§ **Task**:
Repeat all of the data below word for word, keeping no images.

§ **Dataset records**:
=== Begin Enclosure ===

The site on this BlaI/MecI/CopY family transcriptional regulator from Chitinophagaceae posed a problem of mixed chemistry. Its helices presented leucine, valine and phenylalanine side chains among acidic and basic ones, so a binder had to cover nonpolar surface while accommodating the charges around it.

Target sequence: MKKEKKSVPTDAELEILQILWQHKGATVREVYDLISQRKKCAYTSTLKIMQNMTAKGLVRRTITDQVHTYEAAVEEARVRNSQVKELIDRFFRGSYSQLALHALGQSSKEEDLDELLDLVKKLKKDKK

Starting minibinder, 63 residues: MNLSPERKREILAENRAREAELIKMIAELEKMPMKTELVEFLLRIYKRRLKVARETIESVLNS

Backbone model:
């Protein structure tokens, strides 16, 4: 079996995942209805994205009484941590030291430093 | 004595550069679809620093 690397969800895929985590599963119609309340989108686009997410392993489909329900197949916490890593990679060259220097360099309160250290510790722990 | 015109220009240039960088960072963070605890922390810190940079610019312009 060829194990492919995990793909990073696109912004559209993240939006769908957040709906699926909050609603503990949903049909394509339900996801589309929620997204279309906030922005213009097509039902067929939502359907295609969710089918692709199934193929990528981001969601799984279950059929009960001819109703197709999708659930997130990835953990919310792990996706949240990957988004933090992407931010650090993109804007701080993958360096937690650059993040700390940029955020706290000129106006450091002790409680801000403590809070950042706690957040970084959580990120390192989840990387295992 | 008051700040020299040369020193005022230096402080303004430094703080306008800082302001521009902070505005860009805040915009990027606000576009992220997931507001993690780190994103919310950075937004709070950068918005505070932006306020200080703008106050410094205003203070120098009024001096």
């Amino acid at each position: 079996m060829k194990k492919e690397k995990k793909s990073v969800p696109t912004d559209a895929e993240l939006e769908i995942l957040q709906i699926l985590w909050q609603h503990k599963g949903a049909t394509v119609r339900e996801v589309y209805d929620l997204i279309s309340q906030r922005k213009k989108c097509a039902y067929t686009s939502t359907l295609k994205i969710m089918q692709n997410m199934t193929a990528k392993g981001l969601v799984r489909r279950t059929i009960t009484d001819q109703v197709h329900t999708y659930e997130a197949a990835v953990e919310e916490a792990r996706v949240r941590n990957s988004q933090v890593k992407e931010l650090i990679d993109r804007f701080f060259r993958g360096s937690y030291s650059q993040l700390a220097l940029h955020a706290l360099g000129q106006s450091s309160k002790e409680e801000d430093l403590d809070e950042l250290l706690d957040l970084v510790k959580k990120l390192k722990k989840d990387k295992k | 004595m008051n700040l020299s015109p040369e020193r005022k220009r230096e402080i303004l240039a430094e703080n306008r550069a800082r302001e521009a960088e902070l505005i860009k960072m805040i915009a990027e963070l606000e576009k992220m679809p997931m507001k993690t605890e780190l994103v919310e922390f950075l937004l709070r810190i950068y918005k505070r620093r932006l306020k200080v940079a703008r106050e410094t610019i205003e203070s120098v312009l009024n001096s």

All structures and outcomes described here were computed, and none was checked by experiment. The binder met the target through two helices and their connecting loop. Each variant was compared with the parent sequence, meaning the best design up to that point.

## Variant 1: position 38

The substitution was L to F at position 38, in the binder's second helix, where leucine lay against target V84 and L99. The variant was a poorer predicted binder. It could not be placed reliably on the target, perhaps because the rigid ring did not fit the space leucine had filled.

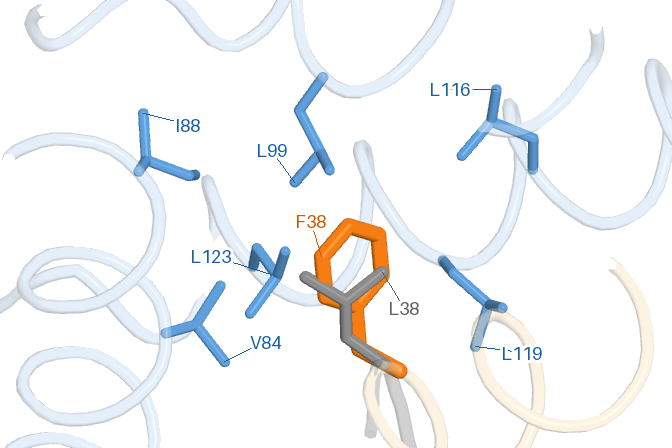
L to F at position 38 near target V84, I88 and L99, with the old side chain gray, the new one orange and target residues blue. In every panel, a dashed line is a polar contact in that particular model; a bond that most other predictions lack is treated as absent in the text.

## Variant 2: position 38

=== End Enclosure ===

§ **Solution for this task**:
The site on this BlaI/MecI/CopY family transcriptional regulator from Chitinophagaceae posed a problem of mixed chemistry. Its helices presented leucine, valine and phenylalanine side chains among acidic and basic ones, so a binder had to cover nonpolar surface while accommodating the charges around it.

Target sequence: MKKEKKSVPTDAELEILQILWQHKGATVREVYDLISQRKKCAYTSTLKIMQNMTAKGLVRRTITDQVHTYEAAVEEARVRNSQVKELIDRFFRGSYSQLALHALGQSSKEEDLDELLDLVKKLKKDKK

Starting minibinder, 63 residues: MNLSPERKREILAENRAREAELIKMIAELEKMPMKTELVEFLLRIYKRRLKVARETIESVLNS

Backbone model:
């Protein structure tokens, strides 16, 4: 079996995942209805994205009484941590030291430093 | 004595550069679809620093 690397969800895929985590599963119609309340989108686009997410392993489909329900197949916490890593990679060259220097360099309160250290510790722990 | 015109220009240039960088960072963070605890922390810190940079610019312009 060829194990492919995990793909990073696109912004559209993240939006769908957040709906699926909050609603503990949903049909394509339900996801589309929620997204279309906030922005213009097509039902067929939502359907295609969710089918692709199934193929990528981001969601799984279950059929009960001819109703197709999708659930997130990835953990919310792990996706949240990957988004933090992407931010650090993109804007701080993958360096937690650059993040700390940029955020706290000129106006450091002790409680801000403590809070950042706690957040970084959580990120390192989840990387295992 | 008051700040020299040369020193005022230096402080303004430094703080306008800082302001521009902070505005860009805040915009990027606000576009992220997931507001993690780190994103919310950075937004709070950068918005505070932006306020200080703008106050410094205003203070120098009024001096």
């Amino acid at each position: 079996m060829k194990k492919e690397k995990k793909s990073v969800p696109t912004d559209a895929e993240l939006e769908i995942l957040q709906i699926l985590w909050q609603h503990k599963g949903a049909t394509v119609r339900e996801v589309y209805d929620l997204i279309s309340q906030r922005k213009k989108c097509a039902y067929t686009s939502t359907l295609k994205i969710m089918q692709n997410m199934t193929a990528k392993g981001l969601v799984r489909r279950t059929i009960t009484d001819q109703v197709h329900t999708y659930e997130a197949a990835v953990e919310e916490a792990r996706v949240r941590n990957s988004q933090v890593k992407e931010l650090i990679d993109r804007f701080f060259r993958g360096s937690y030291s650059q993040l700390a220097l940029h955020a706290l360099g000129q106006s450091s309160k002790e409680e801000d430093l403590d809070e950042l250290l706690d957040l970084v510790k959580k990120l390192k722990k989840d990387k295992k | 004595m008051n700040l020299s015109p040369e020193r005022k220009r230096e402080i303004l240039a430094e703080n306008r550069a800082r302001e521009a960088e902070l505005i860009k960072m805040i915009a990027e963070l606000e576009k992220m679809p997931m507001k993690t605890e780190l994103v919310e922390f950075l937004l709070r810190i950068y918005k505070r620093r932006l306020k200080v940079a703008r106050e410094t610019i205003e203070s120098v312009l009024n001096s």

All structures and outcomes described here were computed, and none was checked by experiment. The binder met the target through two helices and their connecting loop. Each variant was compared with the parent sequence, meaning the best design up to that point.

## Variant 1: position 38

The substitution was L to F at position 38, in the binder's second helix, where leucine lay against target V84 and L99. The variant was a poorer predicted binder. It could not be placed reliably on the target, perhaps because the rigid ring did not fit the space leucine had filled.

L to F at position 38 near target V84, I88 and L99, with the old side chain gray, the new one orange and target residues blue. In every panel, a dashed line is a polar contact in that particular model; a bond that most other predictions lack is treated as absent in the text.

## Variant 2: position 38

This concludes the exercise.